Normalleşmek iyidir. Cumhurbaşkanı Erdoğan mektubu cebine koymadı, açtı, hemen okudu. İçindekileri mutlaka değerlendirecektir. İstanbul Büyükşehir Belediye Başkanı Ekrem İmamoğlu’nun mektup yazarak “normalleşme” istemesi de önemli bir adımdır. Gerginliğin İstanbulluya da İstanbul’a da Türkiye’ye de faydası yok. Cumhurbaşkanı randevu verirse İstanbul’un sorunlarını yüz yüze konuşmaları önemli olacaktır. Siyaset arenasında da yumuşama getirecektir.
SURİYE GÖRÜŞMELERİ
KONJONKTÜR ve sahadaki gerçekler, siyasi olmasa da askeri ve istihbari görüşmeleri iki ülke Türkiye ve Suriye için zorunlu kıldı. İstihbarat alanında bir süredir yapılan görüşmeler en üst seviyeye taşındı. Belli ki bu üst düzey görüşmeler ihtiyaç oldukça sürecek. Bunun askeri alana da yansımasının olup olmadığı Milli Savunma Bakanı Hulusi Akar’a televizyon ve gazetelerin Ankara temsilcileri ile yaptığı görüşmede soruldu. Akar, açık açık ne “Görüşüyoruz” ne de “Görüşmüyoruz” dedi: “Türkiye Cumhuriyeti bağımsız bir devlet. Yapmamız gereken ne varsa ilgili kişiler, kurumlar, bakanlar bu konuda çalışırlar. Aslolan milli menfaatler. İlgili kişi, kurum, yetkili kimse şunlar bunlar yapılır. Bunlar yapıldı, yapılacak, yapılır” dedi.

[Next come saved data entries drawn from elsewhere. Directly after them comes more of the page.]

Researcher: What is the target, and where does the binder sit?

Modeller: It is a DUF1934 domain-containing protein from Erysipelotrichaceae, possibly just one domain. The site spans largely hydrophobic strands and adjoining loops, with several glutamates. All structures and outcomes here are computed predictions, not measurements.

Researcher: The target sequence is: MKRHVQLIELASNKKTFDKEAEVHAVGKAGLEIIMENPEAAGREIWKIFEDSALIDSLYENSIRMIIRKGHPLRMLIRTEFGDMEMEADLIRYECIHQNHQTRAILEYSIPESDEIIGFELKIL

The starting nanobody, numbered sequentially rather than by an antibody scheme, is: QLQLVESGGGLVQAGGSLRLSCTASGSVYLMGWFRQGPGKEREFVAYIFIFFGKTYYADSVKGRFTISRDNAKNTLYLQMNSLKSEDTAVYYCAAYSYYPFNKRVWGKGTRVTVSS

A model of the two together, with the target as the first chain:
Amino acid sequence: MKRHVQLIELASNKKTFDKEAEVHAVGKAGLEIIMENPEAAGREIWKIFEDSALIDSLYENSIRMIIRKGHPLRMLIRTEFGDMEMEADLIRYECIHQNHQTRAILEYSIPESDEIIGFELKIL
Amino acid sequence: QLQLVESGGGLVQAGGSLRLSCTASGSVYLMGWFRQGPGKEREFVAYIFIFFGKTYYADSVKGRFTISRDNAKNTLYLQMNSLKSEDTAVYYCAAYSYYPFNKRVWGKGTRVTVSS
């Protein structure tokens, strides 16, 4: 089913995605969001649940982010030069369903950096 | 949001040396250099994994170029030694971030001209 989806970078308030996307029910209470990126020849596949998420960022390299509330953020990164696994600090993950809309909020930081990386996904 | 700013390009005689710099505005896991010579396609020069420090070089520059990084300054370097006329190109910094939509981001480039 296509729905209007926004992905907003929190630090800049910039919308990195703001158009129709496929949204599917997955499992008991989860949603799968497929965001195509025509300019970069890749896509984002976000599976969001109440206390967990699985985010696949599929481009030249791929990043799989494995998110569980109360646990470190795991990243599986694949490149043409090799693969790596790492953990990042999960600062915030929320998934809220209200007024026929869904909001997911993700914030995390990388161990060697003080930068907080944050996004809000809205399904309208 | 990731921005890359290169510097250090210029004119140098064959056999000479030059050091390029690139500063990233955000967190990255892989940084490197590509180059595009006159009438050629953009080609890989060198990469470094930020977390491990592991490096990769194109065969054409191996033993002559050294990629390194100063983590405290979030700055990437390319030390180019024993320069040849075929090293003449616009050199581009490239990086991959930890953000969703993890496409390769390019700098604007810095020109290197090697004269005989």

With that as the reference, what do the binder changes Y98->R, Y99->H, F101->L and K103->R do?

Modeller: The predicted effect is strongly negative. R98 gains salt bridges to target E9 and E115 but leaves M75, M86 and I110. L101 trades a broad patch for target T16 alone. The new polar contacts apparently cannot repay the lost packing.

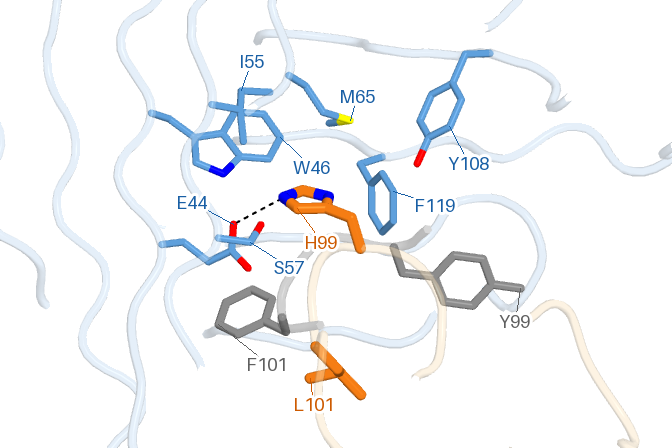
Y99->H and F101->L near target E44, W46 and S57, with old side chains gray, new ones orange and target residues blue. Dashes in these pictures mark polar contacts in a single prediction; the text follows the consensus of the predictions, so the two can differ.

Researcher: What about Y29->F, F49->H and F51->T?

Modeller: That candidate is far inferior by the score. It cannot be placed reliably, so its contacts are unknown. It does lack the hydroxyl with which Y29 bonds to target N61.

Açıkçası ben bu sözlerden askeri alanda da temas olduğu izlenimini edindim.
Akar’ın dikkat çektiği gibi, milli menfaatler neyi gerektiriyorsa o alanda adım atmakta fayda var.

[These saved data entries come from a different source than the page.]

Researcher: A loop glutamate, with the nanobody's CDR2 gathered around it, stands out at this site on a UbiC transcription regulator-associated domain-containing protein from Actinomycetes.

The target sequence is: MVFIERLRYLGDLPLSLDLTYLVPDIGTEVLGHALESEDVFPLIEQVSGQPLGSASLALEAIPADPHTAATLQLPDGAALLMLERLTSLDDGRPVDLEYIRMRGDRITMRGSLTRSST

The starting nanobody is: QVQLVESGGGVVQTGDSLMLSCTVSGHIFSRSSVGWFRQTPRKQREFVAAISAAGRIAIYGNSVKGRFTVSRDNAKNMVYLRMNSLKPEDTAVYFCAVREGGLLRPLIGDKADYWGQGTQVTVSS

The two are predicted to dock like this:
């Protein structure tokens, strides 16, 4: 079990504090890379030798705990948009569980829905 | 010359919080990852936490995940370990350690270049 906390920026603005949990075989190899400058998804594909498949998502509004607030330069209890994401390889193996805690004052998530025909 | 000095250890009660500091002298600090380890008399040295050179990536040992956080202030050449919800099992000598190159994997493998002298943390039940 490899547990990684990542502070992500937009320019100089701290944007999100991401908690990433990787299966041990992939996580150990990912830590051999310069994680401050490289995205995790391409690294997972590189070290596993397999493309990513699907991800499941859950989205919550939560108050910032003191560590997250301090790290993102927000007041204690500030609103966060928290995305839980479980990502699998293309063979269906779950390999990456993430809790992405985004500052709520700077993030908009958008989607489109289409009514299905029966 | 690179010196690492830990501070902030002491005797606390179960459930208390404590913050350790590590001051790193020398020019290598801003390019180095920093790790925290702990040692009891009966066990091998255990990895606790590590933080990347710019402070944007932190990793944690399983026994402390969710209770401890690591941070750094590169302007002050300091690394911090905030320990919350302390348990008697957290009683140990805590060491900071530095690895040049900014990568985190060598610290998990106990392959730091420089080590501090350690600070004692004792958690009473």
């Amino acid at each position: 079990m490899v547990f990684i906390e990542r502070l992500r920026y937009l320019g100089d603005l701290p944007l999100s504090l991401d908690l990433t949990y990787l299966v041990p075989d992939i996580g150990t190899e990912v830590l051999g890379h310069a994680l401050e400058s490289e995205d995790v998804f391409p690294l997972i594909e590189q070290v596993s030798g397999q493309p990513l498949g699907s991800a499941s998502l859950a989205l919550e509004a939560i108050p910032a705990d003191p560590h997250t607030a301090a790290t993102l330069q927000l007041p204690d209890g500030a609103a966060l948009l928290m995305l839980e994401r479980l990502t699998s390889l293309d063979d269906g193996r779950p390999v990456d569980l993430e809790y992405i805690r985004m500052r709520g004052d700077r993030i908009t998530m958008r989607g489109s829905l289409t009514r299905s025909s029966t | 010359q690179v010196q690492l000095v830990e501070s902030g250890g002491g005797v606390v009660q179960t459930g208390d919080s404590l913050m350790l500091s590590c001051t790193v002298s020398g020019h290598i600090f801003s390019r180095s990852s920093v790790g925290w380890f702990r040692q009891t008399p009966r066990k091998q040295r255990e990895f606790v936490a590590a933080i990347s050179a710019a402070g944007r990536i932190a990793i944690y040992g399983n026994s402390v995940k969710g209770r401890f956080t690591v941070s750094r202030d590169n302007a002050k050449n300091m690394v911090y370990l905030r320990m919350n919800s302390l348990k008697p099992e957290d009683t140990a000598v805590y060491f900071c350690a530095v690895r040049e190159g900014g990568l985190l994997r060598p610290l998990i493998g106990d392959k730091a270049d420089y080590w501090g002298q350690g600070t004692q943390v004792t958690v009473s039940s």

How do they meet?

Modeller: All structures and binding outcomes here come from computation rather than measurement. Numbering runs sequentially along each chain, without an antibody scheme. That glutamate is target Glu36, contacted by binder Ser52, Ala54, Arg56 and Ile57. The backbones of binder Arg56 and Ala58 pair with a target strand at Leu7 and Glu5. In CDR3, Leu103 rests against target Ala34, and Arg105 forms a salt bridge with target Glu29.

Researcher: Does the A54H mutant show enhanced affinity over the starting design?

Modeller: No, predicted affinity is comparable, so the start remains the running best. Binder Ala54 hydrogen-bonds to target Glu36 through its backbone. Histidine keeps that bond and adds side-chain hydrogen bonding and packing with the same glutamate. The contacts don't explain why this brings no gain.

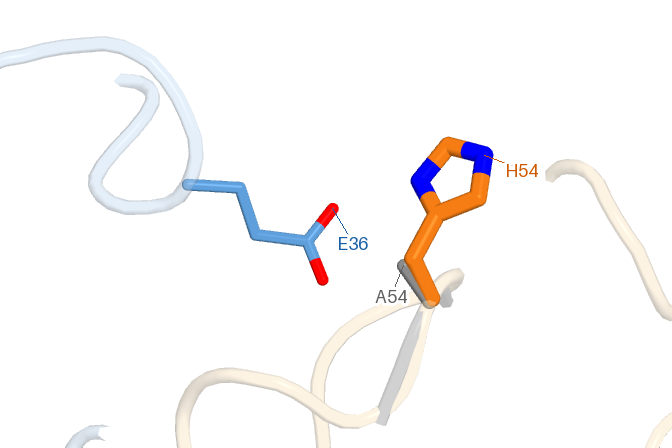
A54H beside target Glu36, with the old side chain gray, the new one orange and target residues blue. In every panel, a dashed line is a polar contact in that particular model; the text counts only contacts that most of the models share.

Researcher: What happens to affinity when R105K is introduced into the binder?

SAVUNMA BAKANLIĞI’NDA KAHVALTI SAVAŞLARI
SURİYE ile ilgili açıklamaları Hulusi Akar, Milli Savunma Bakanlığı’nda medya yöneticilerine verdiği kahvaltıda yaptı. O sabah Hürriyet gazetesinin “Kahvaltı savaşları” başlıklı haberini okuyup gelmişti. Masaya oturur oturmaz kahvaltı tabağına baktıktan sonra “Sizi kahvaltıya çağırdım ama kahvaltının zararlı olduğunu okuyup geldim” dedim. Saatler yaklaşık 11.00’i gösteriyordu. Bazı bazın mensupları “Artık bu saat itibariyle brunch sayılır” dediler. Akar ise “Neyse ki hafif bir kahvaltı ve sağlıklı bir tabak hazırlanmış” yanıtını verdi. Doğru mu yanlış mı yaptık bilmiyorum ama tabaktakileri afiyetle yedik.